• Dr. Karn Wijarnpreecha Receives E. Donnall Thomas Award for Outstanding Research at Bassett

    Bassett Healthcare Network

    May 23, 2018

    A doctor completing his medical training at Bassett hopes the results of a recent research study project will enhance the knowledge about nonalcoholic fatty-liver disease (NAFLD) and NAFLD-related advanced fibrosis (scarring) of the liver. Dr. Karn Wijarnpreecha conducted research to try to determine whether sarcopenia (progressive loss of muscle mass and function) is associated with NAFLD (nonalcoholic fatty liver disease) and advanced fibrosis (scarring in the liver.) The study indicated sarcopenia is associated with increased risk of NAFLD and NAFLD-related advanced fibrosis in NAFLD patients and the associations are consistent across all ethnicities.

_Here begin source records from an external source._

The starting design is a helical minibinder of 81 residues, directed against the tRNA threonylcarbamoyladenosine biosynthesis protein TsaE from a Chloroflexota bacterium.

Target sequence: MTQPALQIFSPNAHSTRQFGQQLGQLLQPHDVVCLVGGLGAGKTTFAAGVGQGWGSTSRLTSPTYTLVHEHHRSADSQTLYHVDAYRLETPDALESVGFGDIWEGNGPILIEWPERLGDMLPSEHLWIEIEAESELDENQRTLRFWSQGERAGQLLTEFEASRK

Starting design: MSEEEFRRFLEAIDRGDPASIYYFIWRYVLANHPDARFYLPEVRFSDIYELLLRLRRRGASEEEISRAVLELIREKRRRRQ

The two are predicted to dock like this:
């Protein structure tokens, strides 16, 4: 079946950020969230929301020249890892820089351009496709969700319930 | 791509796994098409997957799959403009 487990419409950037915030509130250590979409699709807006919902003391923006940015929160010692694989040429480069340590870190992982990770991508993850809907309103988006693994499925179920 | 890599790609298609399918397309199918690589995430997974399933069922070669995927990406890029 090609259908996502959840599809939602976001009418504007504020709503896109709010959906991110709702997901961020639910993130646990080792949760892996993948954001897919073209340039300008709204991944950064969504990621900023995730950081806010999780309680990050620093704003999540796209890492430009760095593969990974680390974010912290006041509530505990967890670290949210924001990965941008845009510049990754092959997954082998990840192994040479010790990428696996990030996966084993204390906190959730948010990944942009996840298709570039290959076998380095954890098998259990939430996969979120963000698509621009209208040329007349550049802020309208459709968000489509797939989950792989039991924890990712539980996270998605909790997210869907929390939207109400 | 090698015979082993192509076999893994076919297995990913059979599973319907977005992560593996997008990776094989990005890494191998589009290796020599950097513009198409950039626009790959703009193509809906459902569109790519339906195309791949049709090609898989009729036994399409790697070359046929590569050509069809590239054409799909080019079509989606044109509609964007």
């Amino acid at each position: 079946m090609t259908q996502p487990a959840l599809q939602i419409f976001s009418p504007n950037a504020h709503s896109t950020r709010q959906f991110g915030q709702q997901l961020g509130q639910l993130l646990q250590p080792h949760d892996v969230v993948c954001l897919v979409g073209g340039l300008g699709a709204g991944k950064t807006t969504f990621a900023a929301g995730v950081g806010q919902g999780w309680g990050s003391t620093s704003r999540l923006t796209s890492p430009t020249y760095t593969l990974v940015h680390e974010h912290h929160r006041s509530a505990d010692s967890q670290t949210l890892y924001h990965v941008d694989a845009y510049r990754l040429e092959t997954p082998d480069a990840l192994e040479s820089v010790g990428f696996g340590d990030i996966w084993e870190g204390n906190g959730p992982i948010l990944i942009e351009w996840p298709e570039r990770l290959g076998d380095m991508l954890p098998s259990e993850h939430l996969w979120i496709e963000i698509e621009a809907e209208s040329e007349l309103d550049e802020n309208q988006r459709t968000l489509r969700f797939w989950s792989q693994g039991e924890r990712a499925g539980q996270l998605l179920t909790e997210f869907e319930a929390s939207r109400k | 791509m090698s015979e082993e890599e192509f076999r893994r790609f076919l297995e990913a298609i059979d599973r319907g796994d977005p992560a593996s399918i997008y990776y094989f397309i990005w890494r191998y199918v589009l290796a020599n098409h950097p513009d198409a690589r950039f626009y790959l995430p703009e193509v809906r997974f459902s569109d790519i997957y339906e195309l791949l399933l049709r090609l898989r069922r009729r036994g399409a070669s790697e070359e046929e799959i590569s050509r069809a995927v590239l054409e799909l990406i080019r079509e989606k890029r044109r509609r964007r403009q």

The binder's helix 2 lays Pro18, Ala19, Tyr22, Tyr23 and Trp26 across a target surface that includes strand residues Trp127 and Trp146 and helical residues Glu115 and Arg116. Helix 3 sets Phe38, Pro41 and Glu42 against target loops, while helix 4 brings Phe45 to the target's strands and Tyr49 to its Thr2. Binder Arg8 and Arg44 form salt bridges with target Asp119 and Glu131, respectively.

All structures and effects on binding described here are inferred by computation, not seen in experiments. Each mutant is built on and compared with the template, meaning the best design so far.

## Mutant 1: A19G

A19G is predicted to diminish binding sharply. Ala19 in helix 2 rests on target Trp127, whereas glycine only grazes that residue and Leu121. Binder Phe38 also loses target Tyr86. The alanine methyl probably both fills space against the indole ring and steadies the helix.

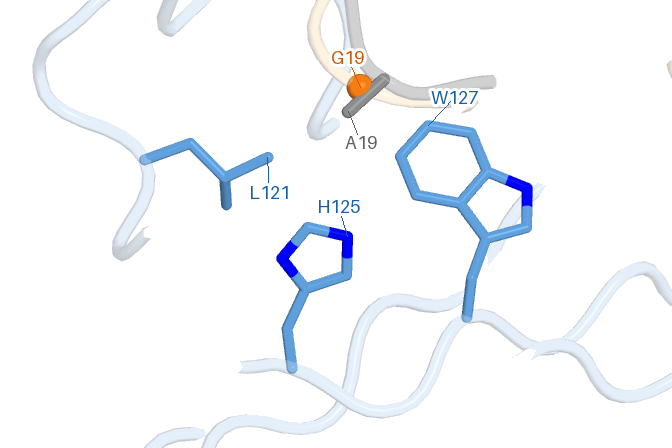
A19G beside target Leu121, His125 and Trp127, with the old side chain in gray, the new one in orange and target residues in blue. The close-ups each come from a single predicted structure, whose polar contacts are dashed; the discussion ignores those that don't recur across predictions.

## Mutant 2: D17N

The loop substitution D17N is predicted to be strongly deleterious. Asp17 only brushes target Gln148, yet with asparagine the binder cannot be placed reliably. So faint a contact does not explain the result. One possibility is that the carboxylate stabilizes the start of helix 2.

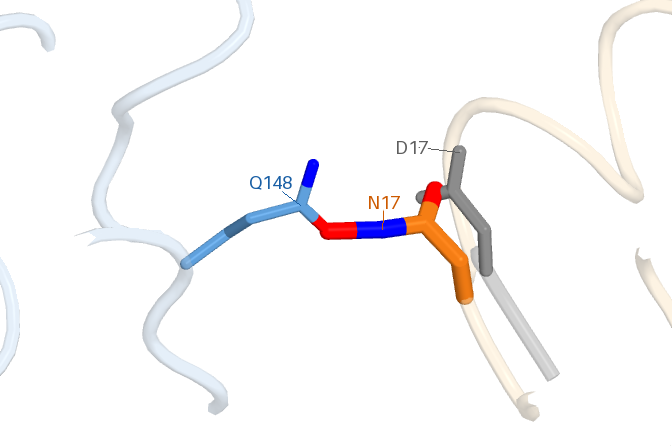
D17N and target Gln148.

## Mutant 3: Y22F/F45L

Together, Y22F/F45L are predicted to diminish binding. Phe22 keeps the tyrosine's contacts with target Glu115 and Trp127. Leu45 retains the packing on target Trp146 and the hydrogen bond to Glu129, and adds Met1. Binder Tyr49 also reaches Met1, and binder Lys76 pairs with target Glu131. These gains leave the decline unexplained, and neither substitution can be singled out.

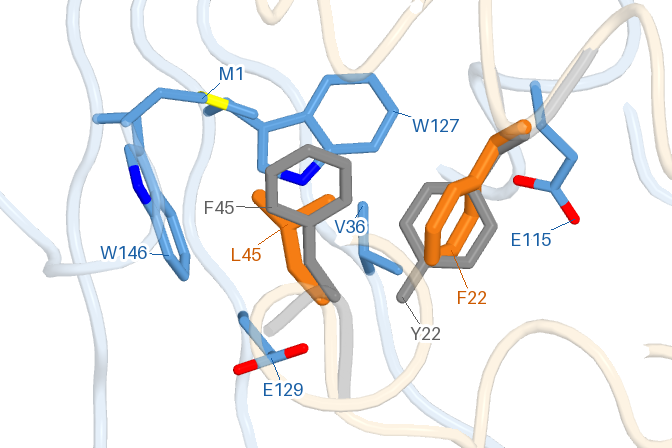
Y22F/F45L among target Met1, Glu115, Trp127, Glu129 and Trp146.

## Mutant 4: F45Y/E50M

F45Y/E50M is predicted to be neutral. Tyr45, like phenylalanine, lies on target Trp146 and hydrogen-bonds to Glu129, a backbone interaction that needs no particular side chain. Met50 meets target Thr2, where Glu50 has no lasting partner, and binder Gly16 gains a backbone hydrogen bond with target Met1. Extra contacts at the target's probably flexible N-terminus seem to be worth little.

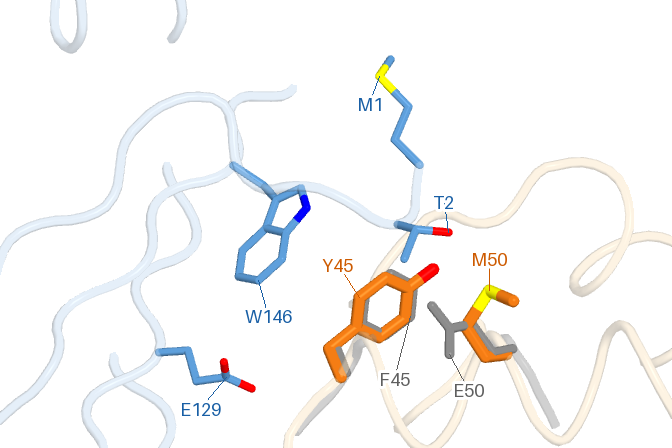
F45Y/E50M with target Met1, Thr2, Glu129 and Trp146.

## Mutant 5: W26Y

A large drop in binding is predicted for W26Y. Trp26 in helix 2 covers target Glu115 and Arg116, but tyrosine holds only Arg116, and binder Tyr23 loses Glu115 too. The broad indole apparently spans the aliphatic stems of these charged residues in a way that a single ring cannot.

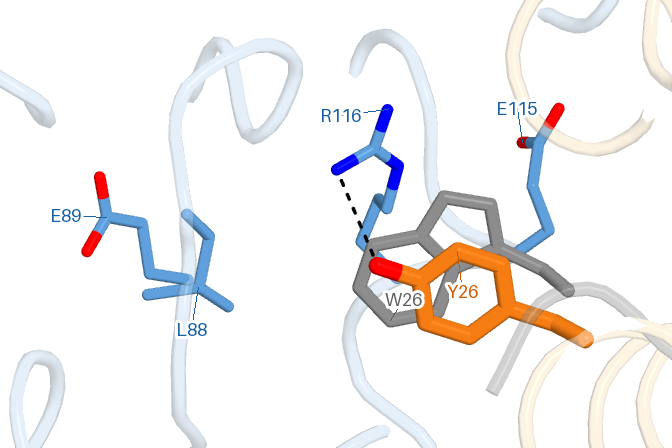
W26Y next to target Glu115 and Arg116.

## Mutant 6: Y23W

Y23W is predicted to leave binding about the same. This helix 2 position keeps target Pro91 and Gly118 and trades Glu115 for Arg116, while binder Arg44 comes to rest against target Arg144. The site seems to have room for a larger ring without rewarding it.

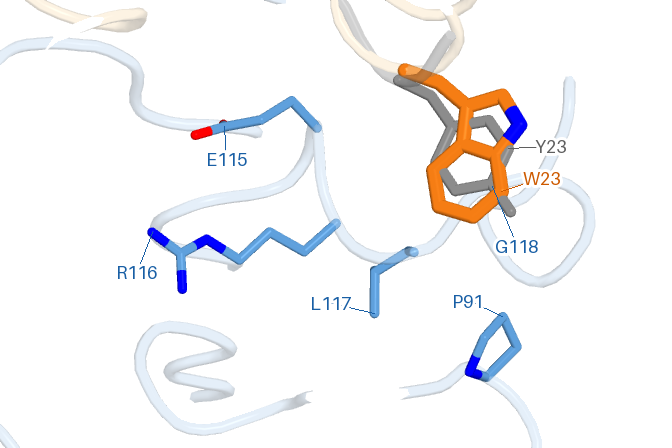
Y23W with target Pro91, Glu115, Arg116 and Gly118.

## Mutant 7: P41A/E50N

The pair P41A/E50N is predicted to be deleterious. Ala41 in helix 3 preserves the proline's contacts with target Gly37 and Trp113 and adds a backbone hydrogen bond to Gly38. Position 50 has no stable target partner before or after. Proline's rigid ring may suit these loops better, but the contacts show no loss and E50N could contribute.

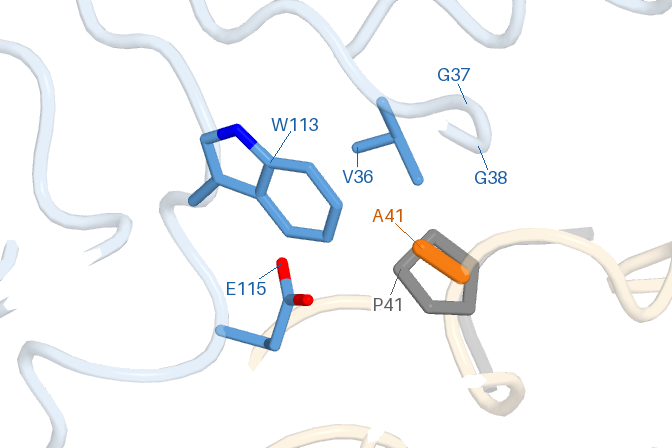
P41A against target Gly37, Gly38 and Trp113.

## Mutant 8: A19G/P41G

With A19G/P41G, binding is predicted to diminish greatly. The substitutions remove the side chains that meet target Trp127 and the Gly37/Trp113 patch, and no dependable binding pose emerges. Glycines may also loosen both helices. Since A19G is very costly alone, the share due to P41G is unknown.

    Wijarnpreecha is an internal medicine resident in his third year of training at Bassett Medical Center and his research earned him the 2018 E. Donnall Thomas Research Day Outstanding Research Presentation award. His research project and poster were among 12 recently presented as part of the E. Donnall Thomas Research Day. Moreover, this project helped him to achieve Young Investigator Bursary from the European Association for the Study of the Liver (EASL) in 2018.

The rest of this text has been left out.